Sunday, January 6, 2019

I’LL SUSPEND YOUR DISBELIEF [143]


I don’t need an excuse to think about the “Back to the Future” films, but on 21st October 2015, everybody had one – we finally reached the day when Marty McFly arrived in his own future, to stop his son from being sent to prison. Every detail was pored over: from flying cars, drones and flat-screen televisions to hands-free computer games, hoverboards, and paying for items using your fingerprints. However, all the misses were also scrutinised: continued use of fax machines, hydrated food, self-drying jackets, and nineteen Jaws films. The makers of the film disliked films that tried to predict the future, but they knew they must have flying cars in their own. Time travel itself appears to have been a moot point.
Having reached 2019, it is now time to break out my copies of “Blade Runner” and “Akira,” both films set “this year,” not to compare with real life, or to compare with each other, but because a coincidence of their settings have made them timely. I am opposed to running any type of granular, futurological analysis of these films – that sort of scrutiny is reserved for Steven Spielberg’s version of “Minority Report,” which employed a think tank of futurologists, or “2001: A Space Odyssey,” with its script written by Arthur C. Clarke. Furthermore, any futuristic elements to artistic works like “Blade Runner” or “Akira” only exist to serve the story they have been made to tell.

What resonated for me is how current preoccupations turn out to be constant. Both films feature issues of identity mixed into resistance against established order, be they Replicants or members of teenage street gangs. The nature of the human body, and what it means to be human, is put under stress, and must be adapted to survive. Both films are set in concrete jungles, washed in neon and advertising, but while what hangs over the city of “Blade Runner” is the broken weather system caused by climate change, in the world of “Akira,” it is the history of nuclear warfare: the original manga, begun in 1982, imagine a third world war, and a nuclear blast on Tokyo, as imminent, given the Cold War climate and Japan’s proximity to the Soviet Union. Terrorism, however, remains as much of a threat as it ever was.
Watching these films today, it is clear they build their worlds extremely well: the background against which the stories of “Blade Runner” and “Akira” are told are entirely believable because they are evocative of our own. It also helps that Jean Giraud, the comic book artist also known as "Moebius," was counted as an influence when both films were made. Of course, you will also see company logos advertised everywhere, because we have them now: Kaneda’s motorcycle in “Akira” is emblazoned with logos for Citizen and Canon, while the now-anachronistic presence of Atari and Pan Am in “Blade Runner” has probably helped the longevity of those brands, Atari having passed through several hands, and Pan Am now being used as the name for an American regional train company.

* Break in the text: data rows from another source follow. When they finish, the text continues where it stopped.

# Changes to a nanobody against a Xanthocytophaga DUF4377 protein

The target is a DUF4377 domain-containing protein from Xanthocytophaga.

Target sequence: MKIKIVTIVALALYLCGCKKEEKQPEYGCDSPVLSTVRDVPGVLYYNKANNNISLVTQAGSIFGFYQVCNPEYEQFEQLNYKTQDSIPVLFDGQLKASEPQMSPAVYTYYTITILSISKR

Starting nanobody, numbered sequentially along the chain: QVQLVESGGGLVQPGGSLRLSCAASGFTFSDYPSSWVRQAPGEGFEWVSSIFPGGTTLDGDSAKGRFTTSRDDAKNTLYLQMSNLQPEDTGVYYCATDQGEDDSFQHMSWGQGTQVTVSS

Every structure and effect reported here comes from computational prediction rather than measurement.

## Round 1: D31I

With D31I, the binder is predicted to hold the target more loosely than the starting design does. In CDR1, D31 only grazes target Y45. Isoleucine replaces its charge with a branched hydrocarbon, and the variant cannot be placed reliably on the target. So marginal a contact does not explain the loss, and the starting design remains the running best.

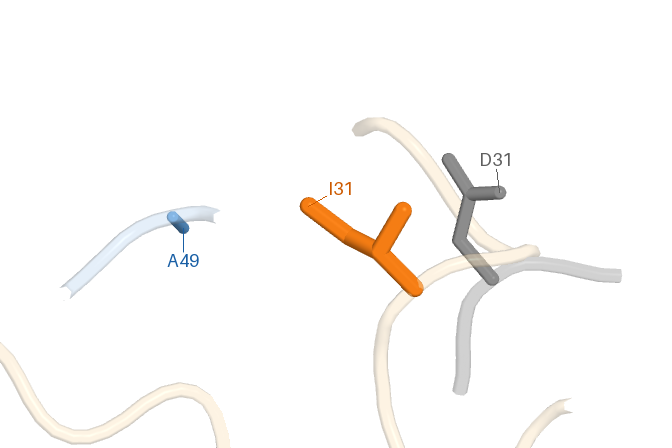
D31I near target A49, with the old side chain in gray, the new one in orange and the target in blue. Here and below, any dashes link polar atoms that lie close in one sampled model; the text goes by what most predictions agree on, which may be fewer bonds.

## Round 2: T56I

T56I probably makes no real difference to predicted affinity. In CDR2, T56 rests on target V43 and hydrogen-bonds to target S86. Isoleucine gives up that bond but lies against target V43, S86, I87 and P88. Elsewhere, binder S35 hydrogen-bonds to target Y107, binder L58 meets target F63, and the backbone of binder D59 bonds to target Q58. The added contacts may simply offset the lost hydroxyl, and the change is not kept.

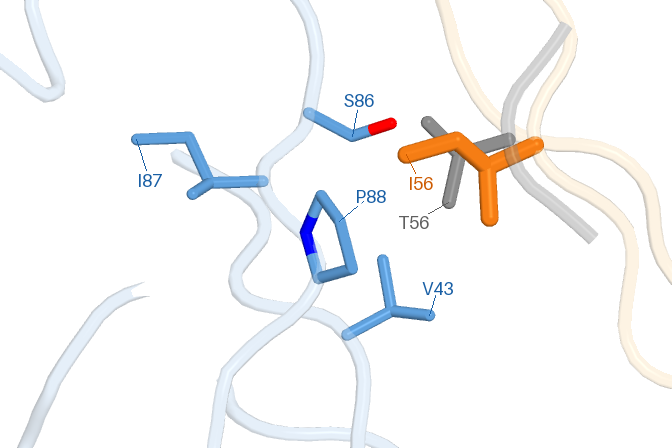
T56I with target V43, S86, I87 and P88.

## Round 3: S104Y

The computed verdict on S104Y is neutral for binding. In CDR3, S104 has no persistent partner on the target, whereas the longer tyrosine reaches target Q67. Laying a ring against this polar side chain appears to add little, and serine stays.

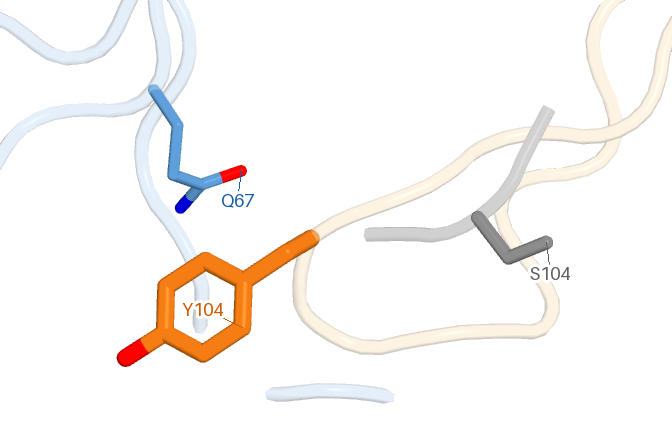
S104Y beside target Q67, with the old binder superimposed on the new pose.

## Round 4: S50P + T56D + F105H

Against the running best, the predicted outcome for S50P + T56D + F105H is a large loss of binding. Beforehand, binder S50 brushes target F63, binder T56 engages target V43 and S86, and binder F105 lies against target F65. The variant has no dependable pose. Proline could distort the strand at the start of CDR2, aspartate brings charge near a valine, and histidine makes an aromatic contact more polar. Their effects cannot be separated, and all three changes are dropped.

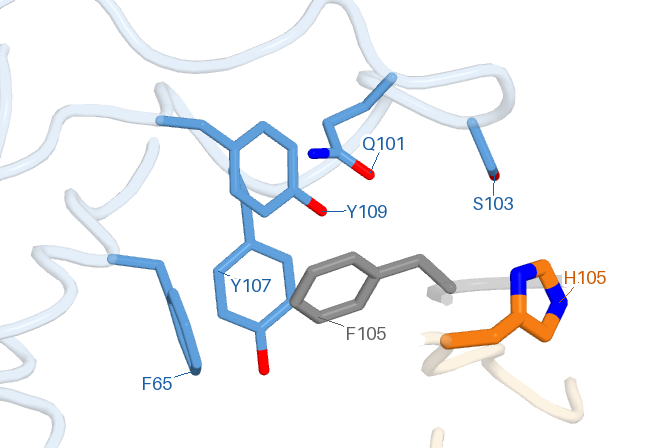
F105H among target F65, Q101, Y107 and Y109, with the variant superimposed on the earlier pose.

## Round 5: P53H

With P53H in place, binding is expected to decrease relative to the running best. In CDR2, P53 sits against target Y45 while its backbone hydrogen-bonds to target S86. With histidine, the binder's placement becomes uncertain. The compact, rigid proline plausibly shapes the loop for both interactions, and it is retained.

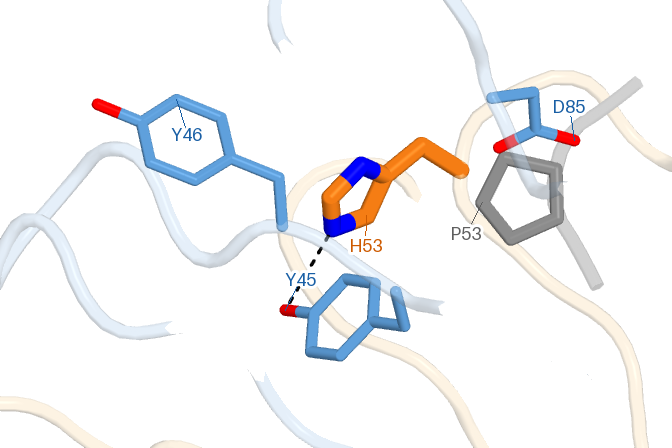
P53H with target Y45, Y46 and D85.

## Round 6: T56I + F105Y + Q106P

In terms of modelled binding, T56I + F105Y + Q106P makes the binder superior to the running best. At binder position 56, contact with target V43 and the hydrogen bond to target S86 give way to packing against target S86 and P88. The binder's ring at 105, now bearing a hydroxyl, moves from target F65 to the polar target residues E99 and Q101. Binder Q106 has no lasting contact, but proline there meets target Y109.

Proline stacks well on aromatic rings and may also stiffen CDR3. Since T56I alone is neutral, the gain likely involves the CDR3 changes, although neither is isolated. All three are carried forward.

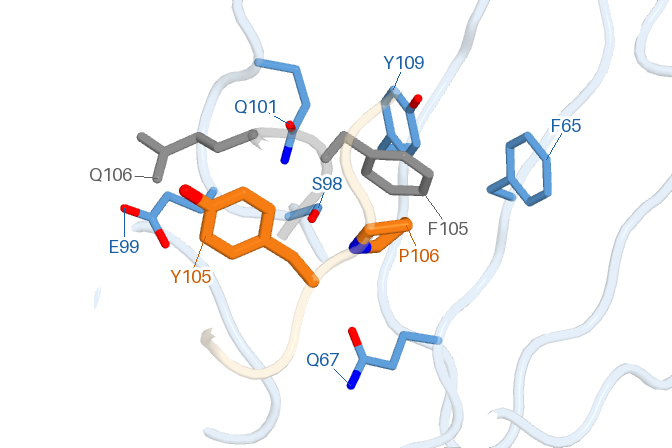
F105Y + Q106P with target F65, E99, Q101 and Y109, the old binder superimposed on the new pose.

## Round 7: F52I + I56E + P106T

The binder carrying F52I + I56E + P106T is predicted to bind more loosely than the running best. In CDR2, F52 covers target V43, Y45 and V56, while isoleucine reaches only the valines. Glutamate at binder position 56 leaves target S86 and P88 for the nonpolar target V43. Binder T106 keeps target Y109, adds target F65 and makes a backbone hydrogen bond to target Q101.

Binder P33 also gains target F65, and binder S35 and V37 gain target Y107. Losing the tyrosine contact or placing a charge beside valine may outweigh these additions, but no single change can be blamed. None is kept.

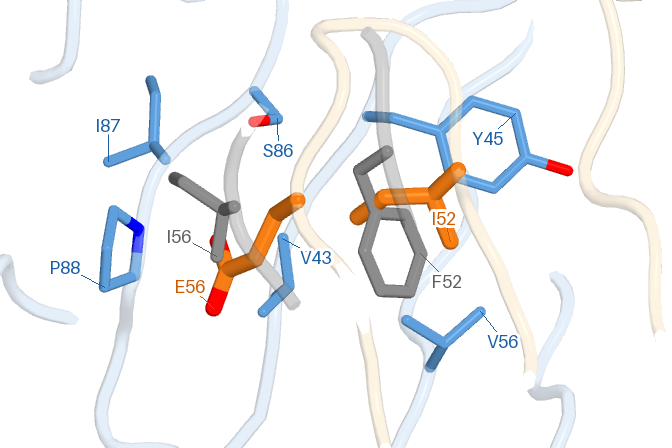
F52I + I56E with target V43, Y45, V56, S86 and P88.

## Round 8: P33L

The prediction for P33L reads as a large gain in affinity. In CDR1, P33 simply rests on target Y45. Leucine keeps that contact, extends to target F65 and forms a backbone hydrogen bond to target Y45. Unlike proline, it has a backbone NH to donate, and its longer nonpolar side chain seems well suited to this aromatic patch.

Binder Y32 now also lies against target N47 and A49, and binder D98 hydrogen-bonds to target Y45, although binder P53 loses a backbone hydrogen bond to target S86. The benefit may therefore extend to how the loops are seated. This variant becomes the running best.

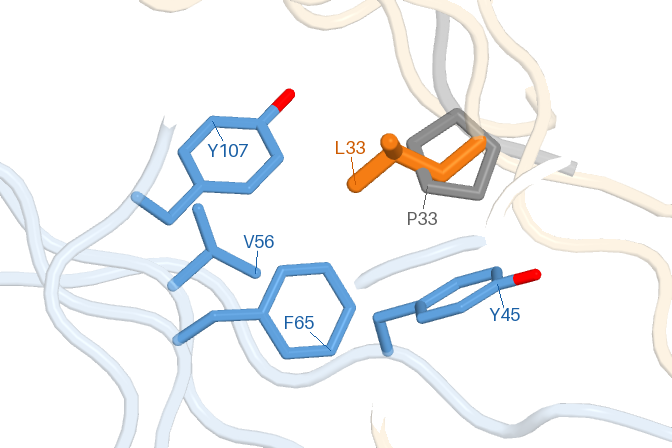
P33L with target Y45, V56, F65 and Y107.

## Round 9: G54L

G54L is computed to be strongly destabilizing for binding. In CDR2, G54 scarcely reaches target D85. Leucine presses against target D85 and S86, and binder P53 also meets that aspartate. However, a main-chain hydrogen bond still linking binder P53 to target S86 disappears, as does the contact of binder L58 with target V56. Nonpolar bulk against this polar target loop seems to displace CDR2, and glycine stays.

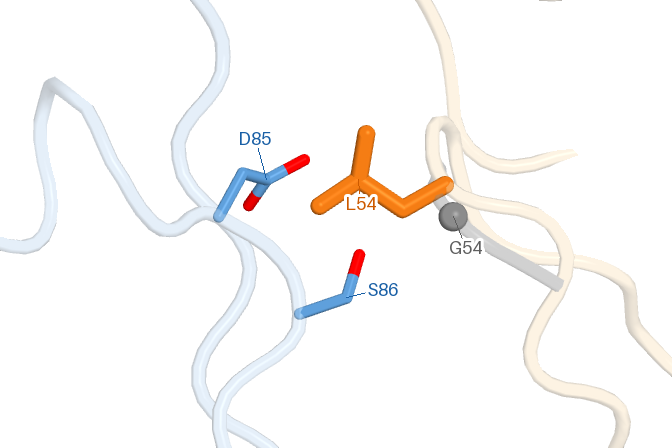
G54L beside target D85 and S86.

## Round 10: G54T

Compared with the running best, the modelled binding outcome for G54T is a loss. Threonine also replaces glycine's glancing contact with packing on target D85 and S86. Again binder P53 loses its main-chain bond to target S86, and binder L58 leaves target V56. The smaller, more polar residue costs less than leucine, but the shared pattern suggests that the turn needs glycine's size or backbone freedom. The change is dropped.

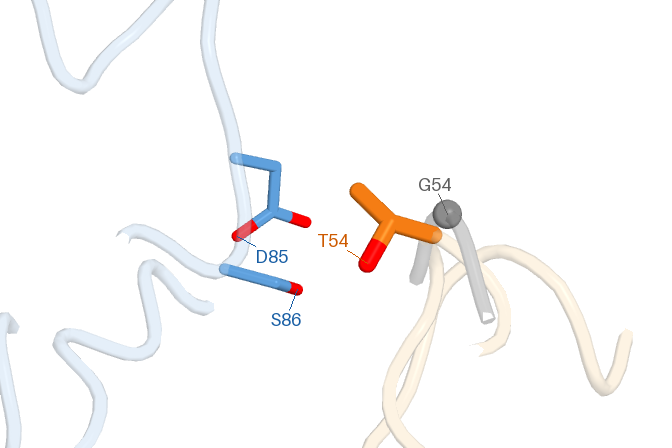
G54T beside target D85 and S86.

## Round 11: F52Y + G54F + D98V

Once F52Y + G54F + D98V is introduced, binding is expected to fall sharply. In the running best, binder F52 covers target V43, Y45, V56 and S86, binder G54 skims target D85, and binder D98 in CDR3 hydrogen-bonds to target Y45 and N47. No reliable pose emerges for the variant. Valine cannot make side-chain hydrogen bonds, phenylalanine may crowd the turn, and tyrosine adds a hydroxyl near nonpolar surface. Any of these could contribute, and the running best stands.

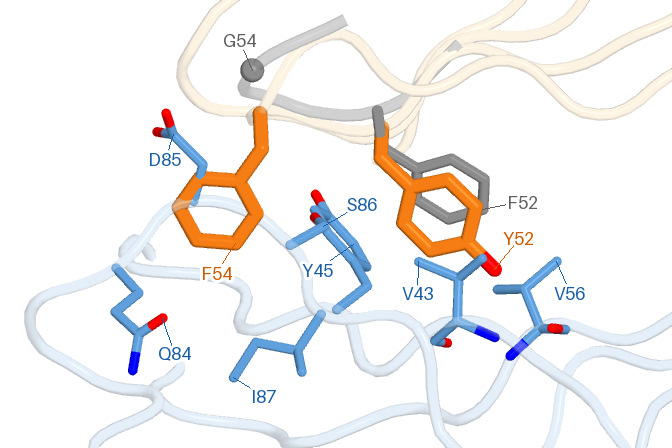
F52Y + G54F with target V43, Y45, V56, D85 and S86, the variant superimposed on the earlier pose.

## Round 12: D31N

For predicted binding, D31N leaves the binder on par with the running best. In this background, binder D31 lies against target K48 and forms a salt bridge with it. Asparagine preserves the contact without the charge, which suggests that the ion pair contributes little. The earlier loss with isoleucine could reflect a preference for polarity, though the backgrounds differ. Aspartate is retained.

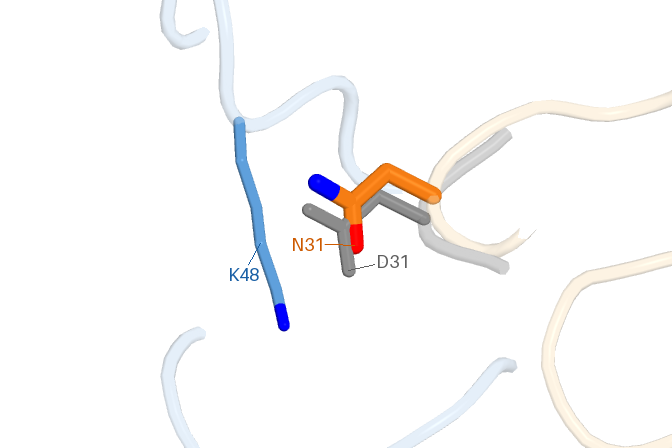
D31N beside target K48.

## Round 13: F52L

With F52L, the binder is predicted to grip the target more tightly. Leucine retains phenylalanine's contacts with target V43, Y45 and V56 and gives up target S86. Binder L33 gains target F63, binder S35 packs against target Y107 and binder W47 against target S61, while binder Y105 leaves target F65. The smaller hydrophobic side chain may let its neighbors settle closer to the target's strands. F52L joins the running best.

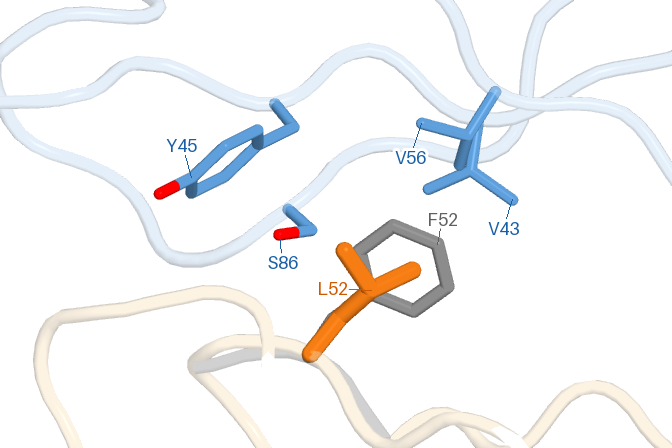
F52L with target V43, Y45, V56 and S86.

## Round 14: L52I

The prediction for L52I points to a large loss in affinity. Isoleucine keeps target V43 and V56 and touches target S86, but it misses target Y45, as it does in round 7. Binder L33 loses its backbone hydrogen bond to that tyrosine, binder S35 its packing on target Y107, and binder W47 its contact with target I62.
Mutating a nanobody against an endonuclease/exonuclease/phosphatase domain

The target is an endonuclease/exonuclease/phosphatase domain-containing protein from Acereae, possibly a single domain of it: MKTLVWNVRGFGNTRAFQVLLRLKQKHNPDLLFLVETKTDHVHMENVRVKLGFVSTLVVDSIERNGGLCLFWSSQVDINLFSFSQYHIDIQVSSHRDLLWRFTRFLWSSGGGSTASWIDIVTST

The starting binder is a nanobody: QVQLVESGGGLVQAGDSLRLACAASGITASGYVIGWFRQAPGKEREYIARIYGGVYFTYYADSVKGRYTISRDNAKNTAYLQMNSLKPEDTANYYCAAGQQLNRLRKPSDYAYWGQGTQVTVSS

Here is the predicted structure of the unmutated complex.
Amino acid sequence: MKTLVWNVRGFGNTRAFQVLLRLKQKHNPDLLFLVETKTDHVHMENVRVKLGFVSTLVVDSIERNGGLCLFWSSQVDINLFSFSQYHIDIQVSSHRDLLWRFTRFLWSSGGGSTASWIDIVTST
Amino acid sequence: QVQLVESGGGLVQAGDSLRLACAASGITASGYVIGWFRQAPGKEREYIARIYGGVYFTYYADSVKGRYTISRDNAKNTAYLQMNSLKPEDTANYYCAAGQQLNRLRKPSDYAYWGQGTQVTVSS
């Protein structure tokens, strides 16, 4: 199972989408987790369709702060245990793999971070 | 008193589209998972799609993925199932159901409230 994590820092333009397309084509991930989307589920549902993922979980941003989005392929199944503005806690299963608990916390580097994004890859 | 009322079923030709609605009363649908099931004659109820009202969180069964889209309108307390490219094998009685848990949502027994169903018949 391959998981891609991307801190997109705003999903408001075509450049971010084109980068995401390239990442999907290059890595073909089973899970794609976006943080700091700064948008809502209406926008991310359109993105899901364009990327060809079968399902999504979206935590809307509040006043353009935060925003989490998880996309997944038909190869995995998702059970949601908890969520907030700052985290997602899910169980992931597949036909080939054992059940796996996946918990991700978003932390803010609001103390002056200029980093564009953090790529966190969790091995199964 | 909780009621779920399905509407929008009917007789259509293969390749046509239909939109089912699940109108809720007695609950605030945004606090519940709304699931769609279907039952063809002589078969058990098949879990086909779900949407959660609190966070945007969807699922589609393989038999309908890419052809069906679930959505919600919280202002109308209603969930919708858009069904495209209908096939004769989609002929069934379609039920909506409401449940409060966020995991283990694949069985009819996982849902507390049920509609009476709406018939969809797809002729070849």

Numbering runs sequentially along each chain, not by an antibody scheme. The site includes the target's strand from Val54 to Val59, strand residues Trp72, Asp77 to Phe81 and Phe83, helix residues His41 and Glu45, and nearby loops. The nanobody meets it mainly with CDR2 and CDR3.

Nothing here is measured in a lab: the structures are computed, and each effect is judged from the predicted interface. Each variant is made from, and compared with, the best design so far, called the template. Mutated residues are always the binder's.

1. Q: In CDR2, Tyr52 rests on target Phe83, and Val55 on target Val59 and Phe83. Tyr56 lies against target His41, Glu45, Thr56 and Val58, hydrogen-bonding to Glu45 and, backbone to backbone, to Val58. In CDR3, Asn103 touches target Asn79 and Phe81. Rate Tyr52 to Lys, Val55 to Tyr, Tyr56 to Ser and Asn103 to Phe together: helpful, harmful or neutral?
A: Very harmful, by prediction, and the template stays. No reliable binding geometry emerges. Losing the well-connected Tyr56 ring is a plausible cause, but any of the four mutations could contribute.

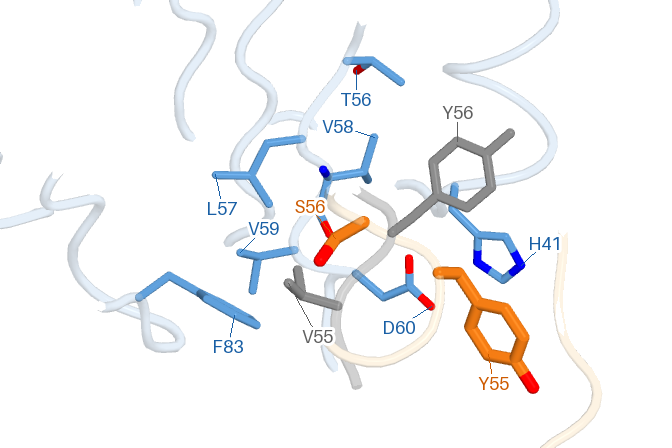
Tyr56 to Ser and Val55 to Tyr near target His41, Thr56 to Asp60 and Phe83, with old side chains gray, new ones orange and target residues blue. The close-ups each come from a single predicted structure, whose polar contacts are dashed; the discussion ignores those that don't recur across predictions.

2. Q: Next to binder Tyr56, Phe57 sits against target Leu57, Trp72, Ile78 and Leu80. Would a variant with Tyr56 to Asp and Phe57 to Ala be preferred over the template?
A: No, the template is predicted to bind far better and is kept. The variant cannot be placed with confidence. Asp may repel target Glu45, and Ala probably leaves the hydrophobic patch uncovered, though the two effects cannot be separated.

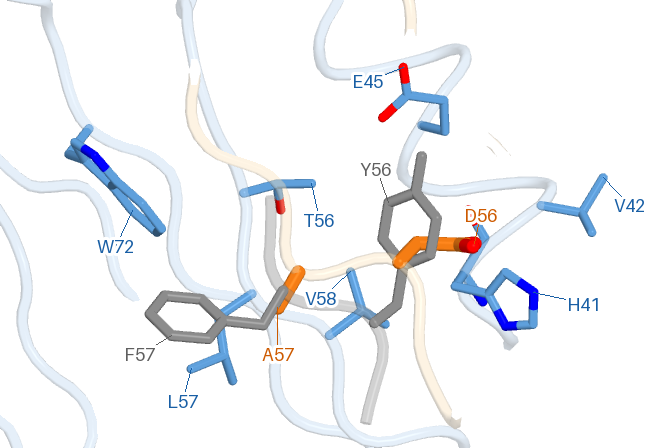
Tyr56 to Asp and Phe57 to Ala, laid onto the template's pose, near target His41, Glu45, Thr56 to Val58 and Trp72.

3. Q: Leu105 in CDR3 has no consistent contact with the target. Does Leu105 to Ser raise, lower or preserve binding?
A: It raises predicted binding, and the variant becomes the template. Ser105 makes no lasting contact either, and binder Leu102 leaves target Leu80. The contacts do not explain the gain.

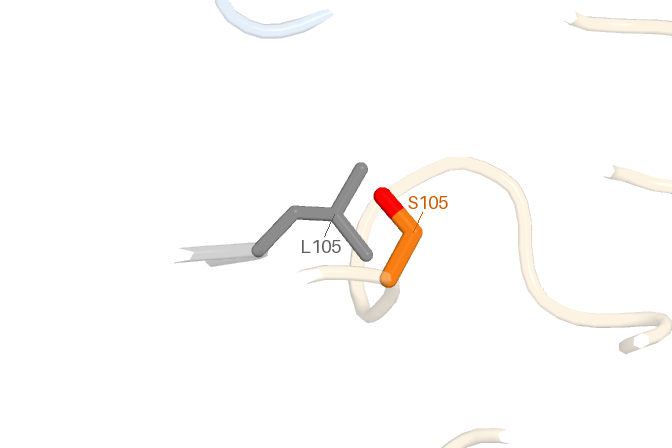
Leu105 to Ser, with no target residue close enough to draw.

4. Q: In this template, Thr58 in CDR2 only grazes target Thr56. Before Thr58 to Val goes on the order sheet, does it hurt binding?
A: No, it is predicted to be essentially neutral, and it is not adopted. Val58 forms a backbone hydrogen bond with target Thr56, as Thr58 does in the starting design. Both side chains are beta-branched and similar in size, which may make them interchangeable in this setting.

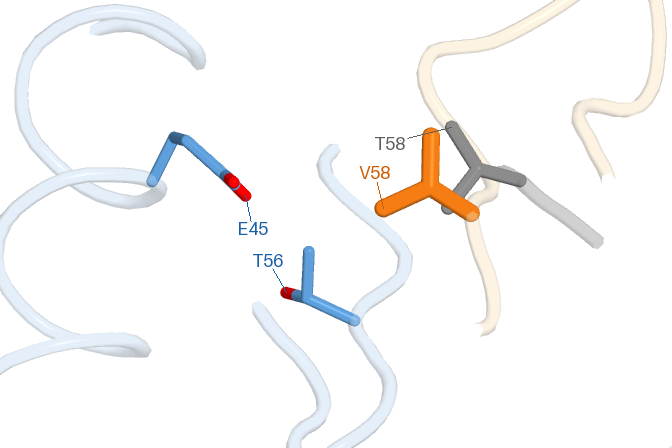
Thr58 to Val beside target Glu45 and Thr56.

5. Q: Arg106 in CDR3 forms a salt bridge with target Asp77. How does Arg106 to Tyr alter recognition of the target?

The year 2019 is remarkable in having been used as a future year by two big films, but it comes as a result of picking a date one or two generations ahead of where you stand. However, if you choose a year to set your story, stick with it, and don’t change it if it didn’t work out. Philip K. Dick’s original story “Do Androids Dream of Electric Sheep?” was published in 1968, and set in 1992, but while it is clear that when it was filmed as “Blade Runner,” made in 1982, a sensible decision was made to set their story further away, later editions of Dick’s novel moved its year further back to 2021. Perhaps John Carpenter should change all the references to 1997 he made in “Escape to New York.”
I can understand why “Akira” had to be set in 2019, as a major part of the plot is it is set one year before Neo-Tokyo is due to host the XXXII Summer Olympic Games... I don’t know if that was why the city subsequently made, and won, a bid in 2013 to host that very games, but with both the manga and film being featured in marketing for the games, expect nostalgia for “Akira” to make it more prescient as time goes on.